L’autre avancé, je suis sauf et le foin froissé de mes pensées se met à prendre feu. La parole est à l’instant parabole, l’arrondi du monde se lit au front de l’autre mystérieux et connu ; il dit l’intelligence avec l’ami, ce confluent gracieux des êtres de rencontre. Le sourire dit également : c’est maintenant que tu vis, nous présentons nos mains comme une prière à deux pour un échange doucement incliné vers le bas, vers la terre commune où nous nous tenons debout, pétrifiés sur cet infime carrefour de temps.
Ce n’est pas le heurt de deux solitudes qui se réchauffent contre l’absence, non, l’un et l’autre savent qu’ils sont soudain comme le monde, ouverts, vifs, et leurs bonjours viennent ajouter à la rumeur de la cité leurs décibels murmurés qui les emmènent sur les berges du fleuve, aux marges des boulevards, à l’instant où justement, rivés sur leur poignées de mains, ils chassent le monde du bout des doigts, débordant de leur silence enfin brisé. Ils oublient le monde au moment où ils s’ouvrent à lui et dans cette perte ils rejoignent plus sûrement l’aventure des voix, des voitures et des croisées qui vibrent sans eux. On ne peut être avec l’autre et avec tous les autres en même temps, et pourtant, c’est à cet instant qu’on est le monde. Me repliant, je rejoins la rumeur. Bonjour est un retrait, la main serrée une fermeture, puisque rien ne compte alors davantage que l’être unique auquel je fais face.
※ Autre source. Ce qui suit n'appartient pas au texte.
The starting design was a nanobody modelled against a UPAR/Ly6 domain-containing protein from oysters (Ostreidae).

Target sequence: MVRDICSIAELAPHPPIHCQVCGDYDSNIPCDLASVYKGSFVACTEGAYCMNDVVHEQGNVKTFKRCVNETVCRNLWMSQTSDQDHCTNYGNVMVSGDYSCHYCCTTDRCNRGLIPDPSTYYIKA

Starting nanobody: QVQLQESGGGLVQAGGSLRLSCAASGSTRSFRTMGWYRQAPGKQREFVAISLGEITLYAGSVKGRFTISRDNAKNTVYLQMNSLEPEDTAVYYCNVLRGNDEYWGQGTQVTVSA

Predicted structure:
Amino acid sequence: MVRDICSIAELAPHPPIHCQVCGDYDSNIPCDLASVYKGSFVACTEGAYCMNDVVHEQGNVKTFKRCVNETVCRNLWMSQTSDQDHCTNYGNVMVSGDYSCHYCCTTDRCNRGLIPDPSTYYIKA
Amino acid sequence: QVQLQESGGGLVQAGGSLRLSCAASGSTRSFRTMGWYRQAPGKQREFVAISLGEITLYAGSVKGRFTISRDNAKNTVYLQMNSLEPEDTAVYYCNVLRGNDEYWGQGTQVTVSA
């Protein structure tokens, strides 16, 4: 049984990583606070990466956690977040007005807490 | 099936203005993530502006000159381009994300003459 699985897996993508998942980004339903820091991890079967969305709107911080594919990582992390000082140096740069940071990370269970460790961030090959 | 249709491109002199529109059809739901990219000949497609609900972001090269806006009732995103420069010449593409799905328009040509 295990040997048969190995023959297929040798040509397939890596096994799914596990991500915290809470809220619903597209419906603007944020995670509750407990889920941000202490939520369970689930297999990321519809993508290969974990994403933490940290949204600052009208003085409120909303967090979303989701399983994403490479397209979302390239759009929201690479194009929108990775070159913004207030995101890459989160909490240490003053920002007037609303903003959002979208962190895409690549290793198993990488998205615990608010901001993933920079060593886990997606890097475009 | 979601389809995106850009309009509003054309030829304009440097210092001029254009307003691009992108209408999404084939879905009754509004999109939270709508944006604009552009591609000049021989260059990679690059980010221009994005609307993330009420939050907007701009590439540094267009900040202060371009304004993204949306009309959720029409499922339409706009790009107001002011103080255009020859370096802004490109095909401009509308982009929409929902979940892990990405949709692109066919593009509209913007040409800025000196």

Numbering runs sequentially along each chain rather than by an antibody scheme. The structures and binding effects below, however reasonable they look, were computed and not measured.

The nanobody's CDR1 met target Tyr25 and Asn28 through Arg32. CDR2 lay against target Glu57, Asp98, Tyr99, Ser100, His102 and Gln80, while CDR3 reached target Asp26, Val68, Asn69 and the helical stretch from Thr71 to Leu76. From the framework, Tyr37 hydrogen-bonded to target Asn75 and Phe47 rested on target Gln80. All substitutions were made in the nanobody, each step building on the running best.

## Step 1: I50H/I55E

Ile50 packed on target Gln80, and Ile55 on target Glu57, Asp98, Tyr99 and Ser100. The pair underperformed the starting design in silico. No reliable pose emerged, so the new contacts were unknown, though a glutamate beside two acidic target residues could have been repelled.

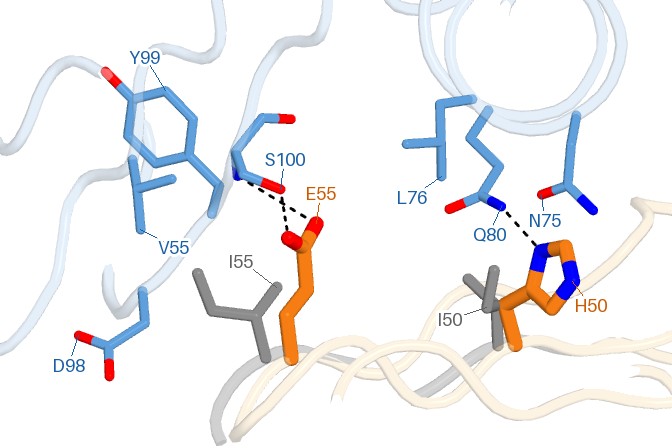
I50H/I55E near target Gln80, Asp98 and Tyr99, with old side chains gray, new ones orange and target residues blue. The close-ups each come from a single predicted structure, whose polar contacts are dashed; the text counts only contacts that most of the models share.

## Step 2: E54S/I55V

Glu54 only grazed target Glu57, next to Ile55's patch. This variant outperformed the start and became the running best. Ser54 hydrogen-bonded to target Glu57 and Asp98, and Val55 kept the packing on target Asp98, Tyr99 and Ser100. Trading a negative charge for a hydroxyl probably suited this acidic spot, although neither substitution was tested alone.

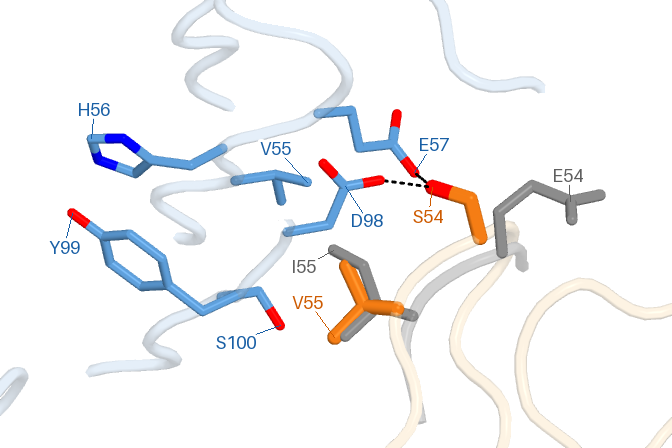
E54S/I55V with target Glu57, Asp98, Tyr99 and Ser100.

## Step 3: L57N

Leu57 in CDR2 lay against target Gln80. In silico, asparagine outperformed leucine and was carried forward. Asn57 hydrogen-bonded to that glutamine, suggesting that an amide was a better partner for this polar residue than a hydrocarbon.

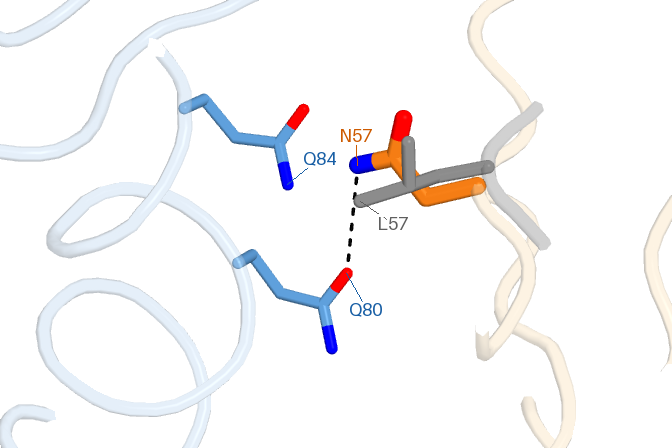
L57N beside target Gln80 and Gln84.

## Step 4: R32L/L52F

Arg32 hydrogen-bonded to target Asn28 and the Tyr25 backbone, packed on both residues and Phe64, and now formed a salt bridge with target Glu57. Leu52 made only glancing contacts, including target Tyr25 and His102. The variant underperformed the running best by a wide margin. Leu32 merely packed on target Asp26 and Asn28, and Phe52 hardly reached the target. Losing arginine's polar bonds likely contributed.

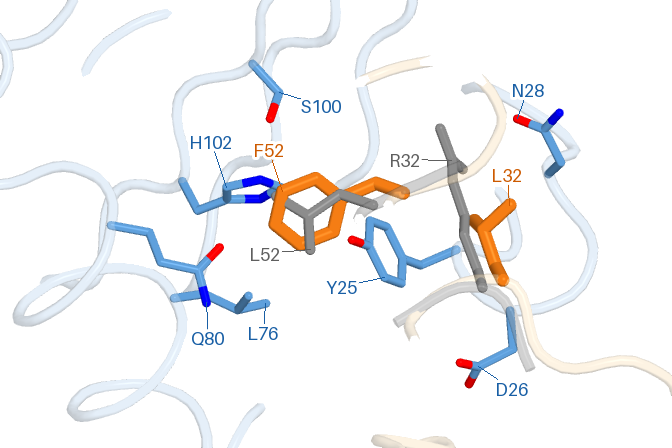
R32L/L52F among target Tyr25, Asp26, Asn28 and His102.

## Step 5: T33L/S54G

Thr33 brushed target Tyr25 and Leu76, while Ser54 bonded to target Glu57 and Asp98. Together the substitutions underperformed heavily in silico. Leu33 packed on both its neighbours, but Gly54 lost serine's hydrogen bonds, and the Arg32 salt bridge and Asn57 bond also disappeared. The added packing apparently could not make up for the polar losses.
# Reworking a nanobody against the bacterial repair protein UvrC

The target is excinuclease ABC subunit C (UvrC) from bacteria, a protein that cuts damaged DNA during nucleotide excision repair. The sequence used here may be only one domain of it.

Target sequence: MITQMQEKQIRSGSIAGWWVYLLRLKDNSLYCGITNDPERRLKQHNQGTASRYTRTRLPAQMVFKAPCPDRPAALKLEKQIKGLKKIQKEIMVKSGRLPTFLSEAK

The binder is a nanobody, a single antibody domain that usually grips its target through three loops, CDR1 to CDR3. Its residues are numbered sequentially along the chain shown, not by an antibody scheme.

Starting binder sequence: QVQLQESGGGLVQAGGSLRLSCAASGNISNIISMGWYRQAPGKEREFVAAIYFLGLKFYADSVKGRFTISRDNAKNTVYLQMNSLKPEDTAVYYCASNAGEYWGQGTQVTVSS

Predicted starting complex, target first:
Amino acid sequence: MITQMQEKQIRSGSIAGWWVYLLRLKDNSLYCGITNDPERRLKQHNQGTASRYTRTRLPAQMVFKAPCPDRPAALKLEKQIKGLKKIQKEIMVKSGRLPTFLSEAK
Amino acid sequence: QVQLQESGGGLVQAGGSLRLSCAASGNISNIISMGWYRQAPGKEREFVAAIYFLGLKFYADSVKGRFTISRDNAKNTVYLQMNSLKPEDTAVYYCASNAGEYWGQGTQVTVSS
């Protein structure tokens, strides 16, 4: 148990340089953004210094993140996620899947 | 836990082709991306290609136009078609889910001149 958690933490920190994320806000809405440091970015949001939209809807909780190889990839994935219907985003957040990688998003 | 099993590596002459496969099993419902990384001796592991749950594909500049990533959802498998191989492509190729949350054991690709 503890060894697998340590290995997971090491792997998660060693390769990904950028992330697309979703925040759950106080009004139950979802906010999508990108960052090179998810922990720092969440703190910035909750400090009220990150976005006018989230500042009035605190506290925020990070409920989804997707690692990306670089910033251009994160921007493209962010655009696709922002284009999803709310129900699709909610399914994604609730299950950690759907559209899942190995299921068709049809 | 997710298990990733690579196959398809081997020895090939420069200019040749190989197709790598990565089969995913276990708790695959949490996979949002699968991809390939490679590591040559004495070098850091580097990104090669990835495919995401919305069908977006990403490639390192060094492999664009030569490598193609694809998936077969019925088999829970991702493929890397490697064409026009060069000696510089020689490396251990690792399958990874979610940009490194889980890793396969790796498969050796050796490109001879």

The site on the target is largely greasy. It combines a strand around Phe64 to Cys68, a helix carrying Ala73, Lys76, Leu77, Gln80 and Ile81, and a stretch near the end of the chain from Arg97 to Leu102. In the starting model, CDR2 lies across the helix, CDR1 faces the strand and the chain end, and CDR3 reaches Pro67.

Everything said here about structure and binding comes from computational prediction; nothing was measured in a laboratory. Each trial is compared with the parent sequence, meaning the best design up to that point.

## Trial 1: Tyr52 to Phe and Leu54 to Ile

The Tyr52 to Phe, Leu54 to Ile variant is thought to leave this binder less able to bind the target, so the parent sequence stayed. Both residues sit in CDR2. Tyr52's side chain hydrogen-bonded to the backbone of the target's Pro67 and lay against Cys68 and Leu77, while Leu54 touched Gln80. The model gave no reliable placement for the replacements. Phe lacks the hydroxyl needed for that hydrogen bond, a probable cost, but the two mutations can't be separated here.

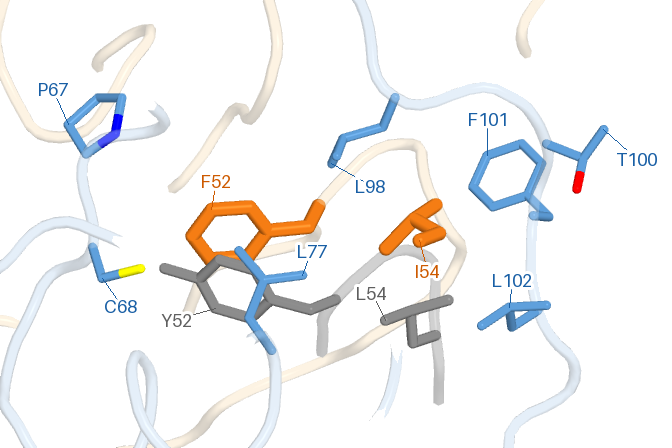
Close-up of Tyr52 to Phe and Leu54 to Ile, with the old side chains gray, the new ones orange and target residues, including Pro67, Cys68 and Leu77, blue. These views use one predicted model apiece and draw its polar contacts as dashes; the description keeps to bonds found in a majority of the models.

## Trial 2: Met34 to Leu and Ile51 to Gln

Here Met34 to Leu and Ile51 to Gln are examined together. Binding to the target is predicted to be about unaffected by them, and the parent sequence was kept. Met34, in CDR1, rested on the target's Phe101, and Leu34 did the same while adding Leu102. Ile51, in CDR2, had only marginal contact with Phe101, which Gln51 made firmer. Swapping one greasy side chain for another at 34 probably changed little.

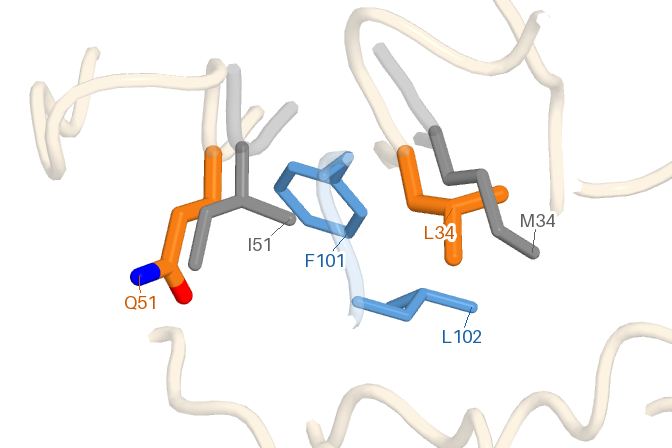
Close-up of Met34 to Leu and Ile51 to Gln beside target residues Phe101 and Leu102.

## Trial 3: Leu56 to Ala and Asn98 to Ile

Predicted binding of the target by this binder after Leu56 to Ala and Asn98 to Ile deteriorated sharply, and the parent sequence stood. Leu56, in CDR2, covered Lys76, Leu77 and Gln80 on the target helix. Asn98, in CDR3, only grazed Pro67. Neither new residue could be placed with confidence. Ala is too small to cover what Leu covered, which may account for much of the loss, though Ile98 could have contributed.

Tu vois, j’étais seul et maintenant grâce à toi je suis tous, même si je n’entends plus les moteurs, ni les arbres, ni les ponts qui frémissent ; la rencontre efface le monde dès qu’elle paraît car elle devient salut à part entière ; la main ne serre pas seulement sous l’effleurement des paumes, c’est un message chuinté, un « tais-toi » qui s’adresse aussi bien aux ogives de mon crâne clos qu’aux pas qui rouillent sur le pavé des cités dont nous ne sommes que les passants.
Et après ? Après les voix se percutent, excuses balbutiées, mais la crainte est inutile. J’entends s’apaiser le très ancien clapotis du lac froid auprès duquel j’habite communément et les deux voix tissent vite des verticales lumineuses comme les harmonies aux mains croisées du virtuose, calme babil au bord des eaux trop sillonnées du moi. Mais le silence ne renonce pas, plus je parle plus je l’entends sourdre à travers la trame fripée des mots ; il me retient par la manche et je m’aperçois stupéfait que l’émoi d’être à l’autre menaçait de me désintégrer et que le silence seul, qu’à l’instant je vêtais de hardes froides, est mon allié le plus sûr, heureux silence sur le fond duquel le larynx aggrave chaque mot davantage. Je ralentis mon débit. Je parle enfin, le jour se lève.